Sağlık Bakanı Recep Akdağ, “Bakanlığımızın ‘doğum kontrolü’ şeklinde çağ dışı kalmış bir uygulaması yoktur. Bakanlığımız ‘çağdaş üreme sağlığı’ kavramı çerçevesinde hizmetlerini yürütmektedir” dedi.
HDP Adana Milletvekili Meral Danış Beştaş’ın soru önergesini yanıtlayan Sağlık Bakanı, Bakanlığının “doğum kontrolü” şeklinde çağ dışı kalmış bir uygulaması olmadığını belirterek, “Bakanlığımız ‘çağdaş üreme sağlığı’ kavramı çerçevesinde hizmetlerini yürütmektedir” dedi.
İsteğe bağlı gebelik sonlandırmanın ülkede 18 Aralık 1983 tarihli ve 2827 sayılı kanuna dayanılarak hazırlanan “510 Sayılı Rahim Tahliyesi ve Sterilizasyon
Hizmetlerinin Yürütülmesi ve Denetlenmesine İlişkin Tüzük” çerçevesinde uygulandığını ifade eden Sağlık Bakanı Akdağ, “Bunun dışında kürtaj ile ilgili yeni bir yasal düzenleme çalışması söz konusu değildir” açıklamasını yaptı.
Dünya Sağlık Örgütünün sezaryen oranının yüzde 5’in altında ve yüzde 15’in üstünde olmasının anne ölümü açısından olumsuz sonuçlar doğurabileceğini belirttiğine işaret eden Sağlık Bakanı Akdağ, ülke yöneticilerinin halkın sağlığını korumak için önlem almak, ülkenin geleceği için politikalar belirlemek ve uygulamakla sorumlu olduğunu belirterek, “Bu yüzden Bakanlığım, tıbbi endikasyonu olan gebelerin en iyi şartlarda sezaryenle doğum yapmalarını sağlamanın yanı sıra, tıbbi endikasyon dışı sezaryen doğumları önlemek için gerekli tedbirleri almak zorundadır” dedi.

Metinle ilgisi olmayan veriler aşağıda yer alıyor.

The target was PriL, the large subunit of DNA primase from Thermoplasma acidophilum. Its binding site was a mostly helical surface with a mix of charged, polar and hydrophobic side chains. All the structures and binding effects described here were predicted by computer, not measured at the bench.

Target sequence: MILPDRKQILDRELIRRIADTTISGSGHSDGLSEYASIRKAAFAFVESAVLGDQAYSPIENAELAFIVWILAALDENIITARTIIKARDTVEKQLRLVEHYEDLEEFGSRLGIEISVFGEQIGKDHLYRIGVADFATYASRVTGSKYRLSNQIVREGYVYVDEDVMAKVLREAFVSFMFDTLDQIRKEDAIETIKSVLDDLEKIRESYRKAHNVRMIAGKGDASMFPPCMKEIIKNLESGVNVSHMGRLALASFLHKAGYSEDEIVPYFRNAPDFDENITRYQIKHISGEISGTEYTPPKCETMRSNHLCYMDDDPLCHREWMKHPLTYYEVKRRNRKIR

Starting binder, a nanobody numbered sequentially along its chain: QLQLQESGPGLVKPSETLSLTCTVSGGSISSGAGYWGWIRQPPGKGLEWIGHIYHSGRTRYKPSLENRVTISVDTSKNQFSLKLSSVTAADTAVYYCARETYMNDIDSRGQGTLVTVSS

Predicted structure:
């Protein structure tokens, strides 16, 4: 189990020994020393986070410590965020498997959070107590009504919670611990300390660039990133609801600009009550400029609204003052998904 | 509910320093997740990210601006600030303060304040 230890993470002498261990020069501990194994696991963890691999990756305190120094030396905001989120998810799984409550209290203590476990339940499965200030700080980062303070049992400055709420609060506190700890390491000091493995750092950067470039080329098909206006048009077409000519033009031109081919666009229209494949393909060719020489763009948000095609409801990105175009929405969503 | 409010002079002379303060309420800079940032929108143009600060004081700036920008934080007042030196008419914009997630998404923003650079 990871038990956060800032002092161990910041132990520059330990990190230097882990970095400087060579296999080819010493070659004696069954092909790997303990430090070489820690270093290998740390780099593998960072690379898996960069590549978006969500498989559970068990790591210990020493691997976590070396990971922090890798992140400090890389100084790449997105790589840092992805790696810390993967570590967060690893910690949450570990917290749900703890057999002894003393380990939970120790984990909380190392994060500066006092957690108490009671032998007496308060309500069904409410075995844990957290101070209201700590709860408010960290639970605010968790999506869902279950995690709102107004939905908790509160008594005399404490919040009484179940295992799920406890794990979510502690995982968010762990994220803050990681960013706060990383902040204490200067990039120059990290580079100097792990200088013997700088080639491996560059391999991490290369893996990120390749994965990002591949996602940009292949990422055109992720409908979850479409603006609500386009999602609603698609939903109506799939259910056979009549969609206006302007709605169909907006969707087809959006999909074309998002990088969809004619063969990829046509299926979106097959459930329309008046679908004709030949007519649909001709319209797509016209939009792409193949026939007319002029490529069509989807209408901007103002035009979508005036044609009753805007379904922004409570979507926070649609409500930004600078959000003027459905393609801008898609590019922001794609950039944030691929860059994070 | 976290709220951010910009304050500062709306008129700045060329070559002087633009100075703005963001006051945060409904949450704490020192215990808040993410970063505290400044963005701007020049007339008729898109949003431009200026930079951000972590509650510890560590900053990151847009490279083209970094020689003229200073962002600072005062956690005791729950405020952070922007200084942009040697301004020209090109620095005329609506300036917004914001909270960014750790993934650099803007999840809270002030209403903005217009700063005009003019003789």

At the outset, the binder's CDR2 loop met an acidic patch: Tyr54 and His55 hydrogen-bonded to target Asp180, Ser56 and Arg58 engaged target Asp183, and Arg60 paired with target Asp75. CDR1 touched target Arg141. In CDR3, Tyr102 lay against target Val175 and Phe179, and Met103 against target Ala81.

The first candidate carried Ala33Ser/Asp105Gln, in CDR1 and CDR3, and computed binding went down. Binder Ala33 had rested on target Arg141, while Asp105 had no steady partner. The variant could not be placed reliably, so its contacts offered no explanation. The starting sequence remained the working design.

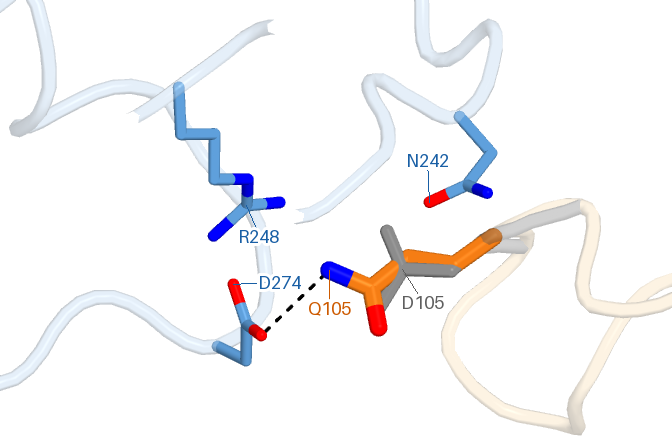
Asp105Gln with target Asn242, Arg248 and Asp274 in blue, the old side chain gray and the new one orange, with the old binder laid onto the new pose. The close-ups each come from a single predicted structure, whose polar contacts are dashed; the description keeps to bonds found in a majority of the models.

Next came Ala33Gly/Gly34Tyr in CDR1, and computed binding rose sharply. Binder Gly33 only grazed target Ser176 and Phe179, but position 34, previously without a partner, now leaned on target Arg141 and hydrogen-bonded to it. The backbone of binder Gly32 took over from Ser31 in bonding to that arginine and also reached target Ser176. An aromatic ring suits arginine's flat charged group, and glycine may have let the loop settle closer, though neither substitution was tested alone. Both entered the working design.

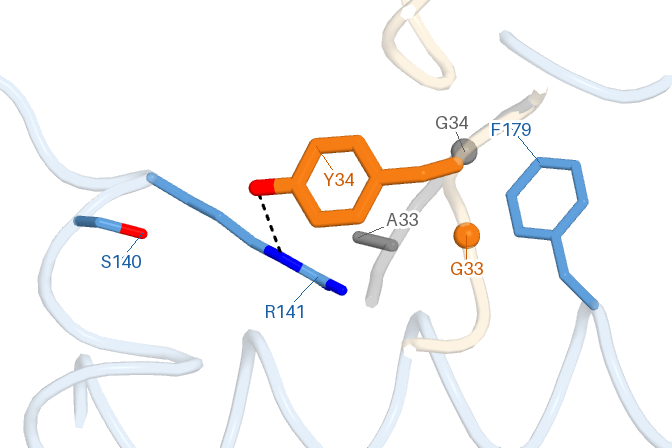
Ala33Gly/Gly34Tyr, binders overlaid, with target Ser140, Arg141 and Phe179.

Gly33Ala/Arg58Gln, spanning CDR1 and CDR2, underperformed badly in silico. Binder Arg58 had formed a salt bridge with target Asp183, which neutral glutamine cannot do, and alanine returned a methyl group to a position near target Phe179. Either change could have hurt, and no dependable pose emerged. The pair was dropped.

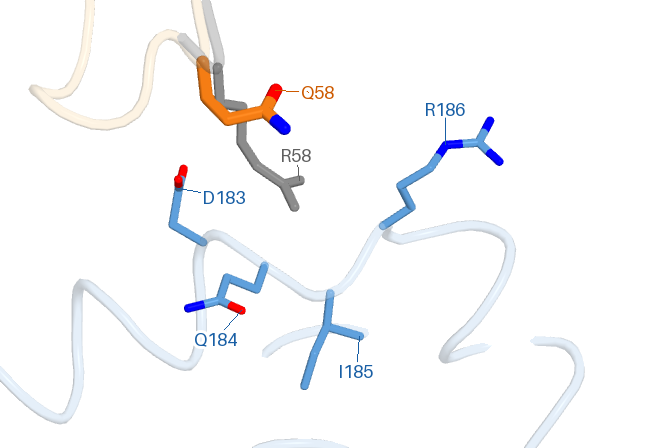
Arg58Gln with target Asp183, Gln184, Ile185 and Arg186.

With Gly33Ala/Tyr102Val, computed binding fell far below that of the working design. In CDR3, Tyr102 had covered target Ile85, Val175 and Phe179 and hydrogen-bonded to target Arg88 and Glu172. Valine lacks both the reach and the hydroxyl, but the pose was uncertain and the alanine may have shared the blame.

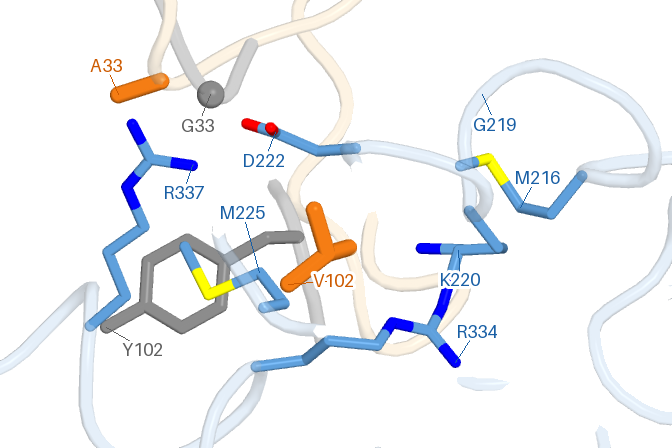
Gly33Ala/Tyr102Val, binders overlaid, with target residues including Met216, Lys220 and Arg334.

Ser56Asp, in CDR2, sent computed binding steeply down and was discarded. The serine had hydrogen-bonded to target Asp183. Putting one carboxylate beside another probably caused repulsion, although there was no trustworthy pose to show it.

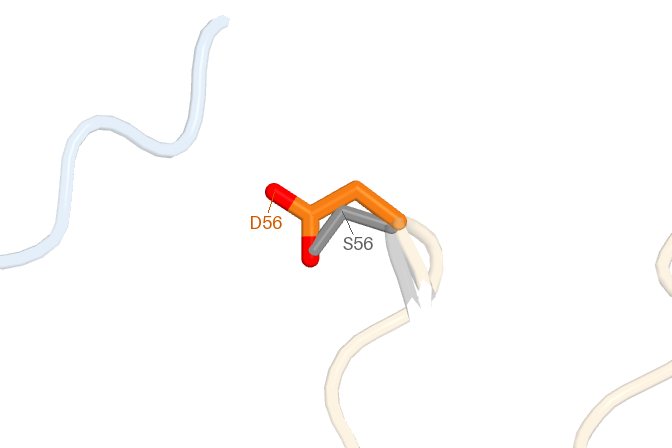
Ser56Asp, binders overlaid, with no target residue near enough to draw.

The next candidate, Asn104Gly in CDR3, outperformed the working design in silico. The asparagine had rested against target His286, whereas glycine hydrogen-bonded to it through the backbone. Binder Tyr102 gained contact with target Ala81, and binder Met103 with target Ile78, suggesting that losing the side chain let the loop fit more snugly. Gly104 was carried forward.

Sezaryenin; normal doğumun risklerinin sezaryen ile doğum risklerinden daha fazla olduğu durumlarda anne ve/veya bebek hayatını kurtarmak için uygulanması gerektiğini ifade eden Sağlık Bakanı Recep Akdağ, şöyle dedi: “Artan her sezaryen annenin ve bebeğin sağlığını ve hayatını gereksiz yere riske etmektedir. Sezaryen anne ve bebek sağlığı için gerektiğinde hayat kurtarıcı tıbbi bir müdahaledir. Dolayısıyla gereksiz sezaryen bilim dışı bir tutumdur.”